Fajardo, the lawyer for the plaintiffs, added: "This again proves that Chevron is engaged in classic junk science. Chevron is simply attempting to cover-up Texaco's fraud so it can evade its liability."
The discovery helps solve one of the enduring mysteries of the trial. To secure its release, Texaco reported to Ecuador's government that levels of contamination were so low at its "remediated" sites that its laboratory equipment couldn't detect the presence of toxins. Yet at the time, local residents complained that crude oil was visible on the ground at those very sites.
Years later, at the civil trial against Chevron, sample results from those same sites found levels of hydrocarbons in the soils thousands of times higher than permissible norms even though Chevron had reported them at "non-detectable" levels to secure its release.

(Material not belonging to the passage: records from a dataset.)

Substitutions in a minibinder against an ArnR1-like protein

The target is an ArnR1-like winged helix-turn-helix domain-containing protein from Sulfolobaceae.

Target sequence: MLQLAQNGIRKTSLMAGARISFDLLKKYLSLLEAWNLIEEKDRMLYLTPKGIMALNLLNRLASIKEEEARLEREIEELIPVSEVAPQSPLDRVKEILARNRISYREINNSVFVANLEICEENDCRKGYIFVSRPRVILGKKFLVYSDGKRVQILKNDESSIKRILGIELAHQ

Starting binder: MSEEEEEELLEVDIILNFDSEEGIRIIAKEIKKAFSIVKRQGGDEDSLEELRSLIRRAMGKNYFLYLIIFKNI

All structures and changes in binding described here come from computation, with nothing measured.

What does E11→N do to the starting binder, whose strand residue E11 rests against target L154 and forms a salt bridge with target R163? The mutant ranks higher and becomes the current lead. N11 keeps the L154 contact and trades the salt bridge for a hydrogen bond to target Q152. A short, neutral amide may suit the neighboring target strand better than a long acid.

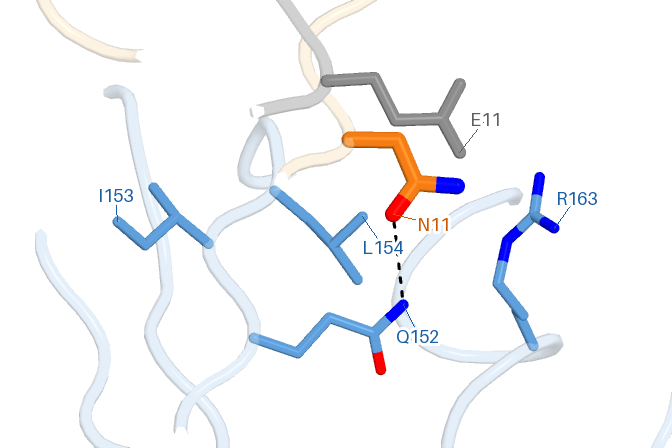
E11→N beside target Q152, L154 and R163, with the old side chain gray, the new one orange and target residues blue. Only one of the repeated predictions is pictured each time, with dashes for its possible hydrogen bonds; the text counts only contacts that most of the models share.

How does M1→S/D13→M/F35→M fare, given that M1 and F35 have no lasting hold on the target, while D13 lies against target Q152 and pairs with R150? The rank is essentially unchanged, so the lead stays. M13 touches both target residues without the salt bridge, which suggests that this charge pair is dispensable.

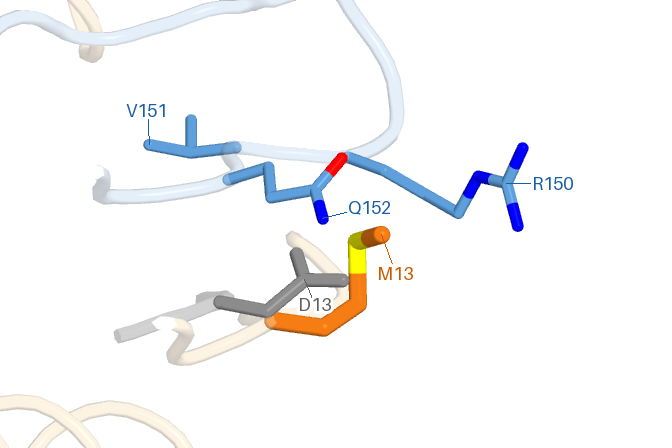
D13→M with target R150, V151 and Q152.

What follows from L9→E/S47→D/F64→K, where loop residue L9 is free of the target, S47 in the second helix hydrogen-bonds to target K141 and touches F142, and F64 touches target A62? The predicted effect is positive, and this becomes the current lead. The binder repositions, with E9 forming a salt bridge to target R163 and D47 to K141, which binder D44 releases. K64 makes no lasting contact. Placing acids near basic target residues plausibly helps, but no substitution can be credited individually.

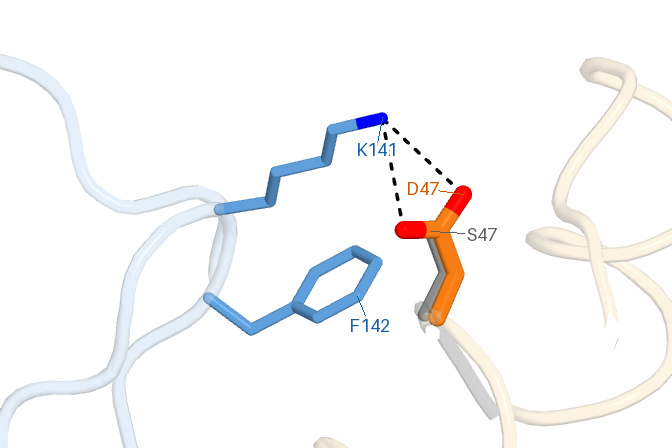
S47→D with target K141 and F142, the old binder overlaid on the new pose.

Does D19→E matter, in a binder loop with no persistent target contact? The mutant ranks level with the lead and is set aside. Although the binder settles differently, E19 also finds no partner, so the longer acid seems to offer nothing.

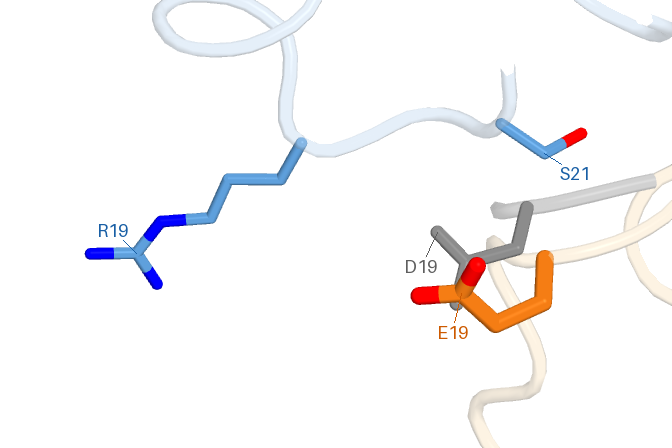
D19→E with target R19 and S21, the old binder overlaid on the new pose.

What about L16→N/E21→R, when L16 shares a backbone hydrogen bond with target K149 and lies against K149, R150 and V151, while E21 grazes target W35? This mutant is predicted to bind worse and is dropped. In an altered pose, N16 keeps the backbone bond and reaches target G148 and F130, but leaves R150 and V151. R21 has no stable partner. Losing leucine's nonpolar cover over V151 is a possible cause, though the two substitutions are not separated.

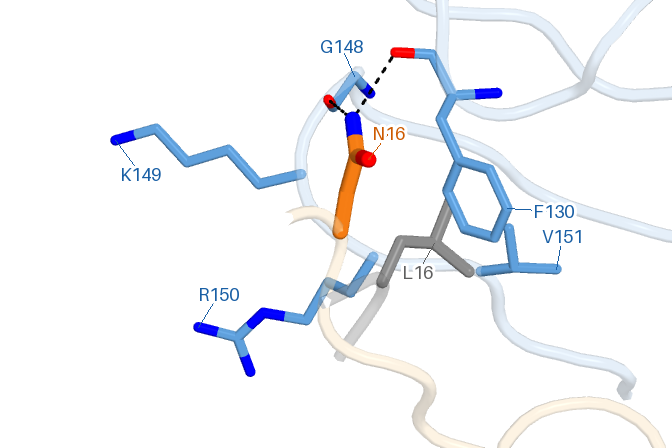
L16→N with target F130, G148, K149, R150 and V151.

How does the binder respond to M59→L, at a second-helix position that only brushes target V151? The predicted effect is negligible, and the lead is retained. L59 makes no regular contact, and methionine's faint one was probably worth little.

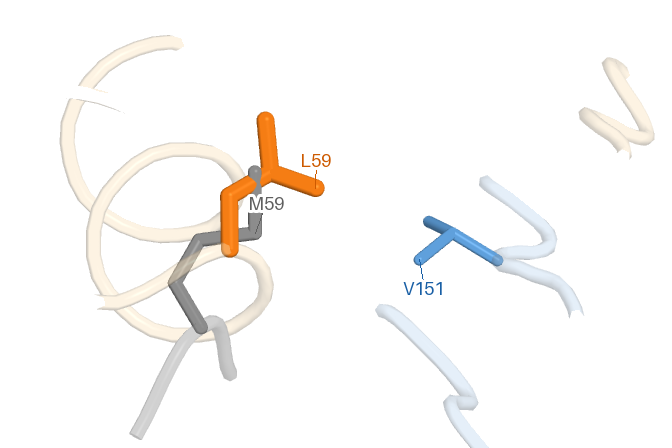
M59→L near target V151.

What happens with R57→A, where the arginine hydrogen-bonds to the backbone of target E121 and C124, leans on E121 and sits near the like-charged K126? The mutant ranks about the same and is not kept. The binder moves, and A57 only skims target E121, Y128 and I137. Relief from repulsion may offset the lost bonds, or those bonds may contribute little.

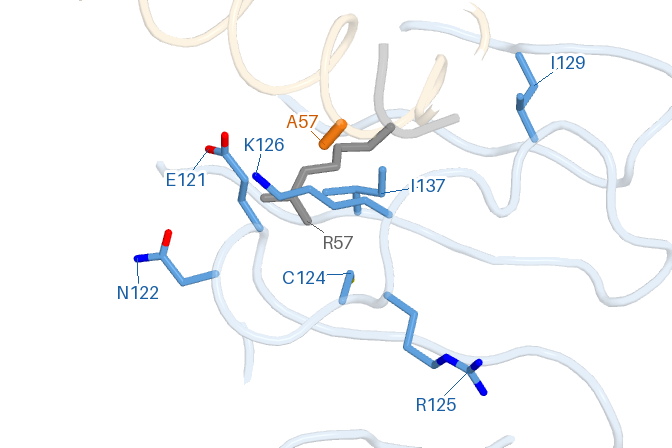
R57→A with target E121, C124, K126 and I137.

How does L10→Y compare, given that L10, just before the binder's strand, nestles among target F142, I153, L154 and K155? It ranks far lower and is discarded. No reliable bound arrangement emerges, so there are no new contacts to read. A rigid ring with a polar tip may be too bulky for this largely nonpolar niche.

Beltman's analysis was confirmed by other scientists at Status Consulting, including Dr. Ann Maest, considered a national authority on environmental chemistry. A report on the findings, called Texaco's Misuse of the TCLP Test In Ecuador, is available in PDF format above.
The discovery of the faked results is further evidence of Chevron's deepening crisis in Ecuador, said Fajardo, the lead lawyer for the plaintiffs. Besides the potential $27 billion liability, Fajardo said the new evidence can be used in a criminal case against two Chevron lawyers and seven government officials indicted for lying about the clean-up.
Evidence in the civil trial demonstrates the soil and groundwater in Texaco's former concession is so poisoned with hydrocarbons that an area of rainforest roughly the size of Rhode Island is virtually uninhabitable, according to the court-appointed expert. The $27 billon in damages is primarily to cover the clean-up of soils and groundwater, install a water system, provide health care, and to compensate the region for cancer deaths.
Fajardo pinned primary blame for the fraud on Ricardo Reis Veiga, one of the Chevron lawyers under indictment. Reis Veiga supervised the so-called clean-up in the mid-1990s when working for Texaco.
He also cited the role of Charles James, Chevron's General Counsel and a former Assistant Attorney General in the Bush Administration. James has continued to defend Reis Veiga's role and has permitted him to supervise the Chevron team in the civil trial, which critics call a conflict of interest.
A final judgment in the case, which is being heard in Ecuador at Chevron's request, is expected later this year.
Texaco has admitted it dumped more than 18 billion gallons of toxic waste water into Ecuador's Amazon waterways. The waste included cancer-causing chemicals such as benzene, and five indigenous groups assert their traditional lifestyles have been decimated by the contamination.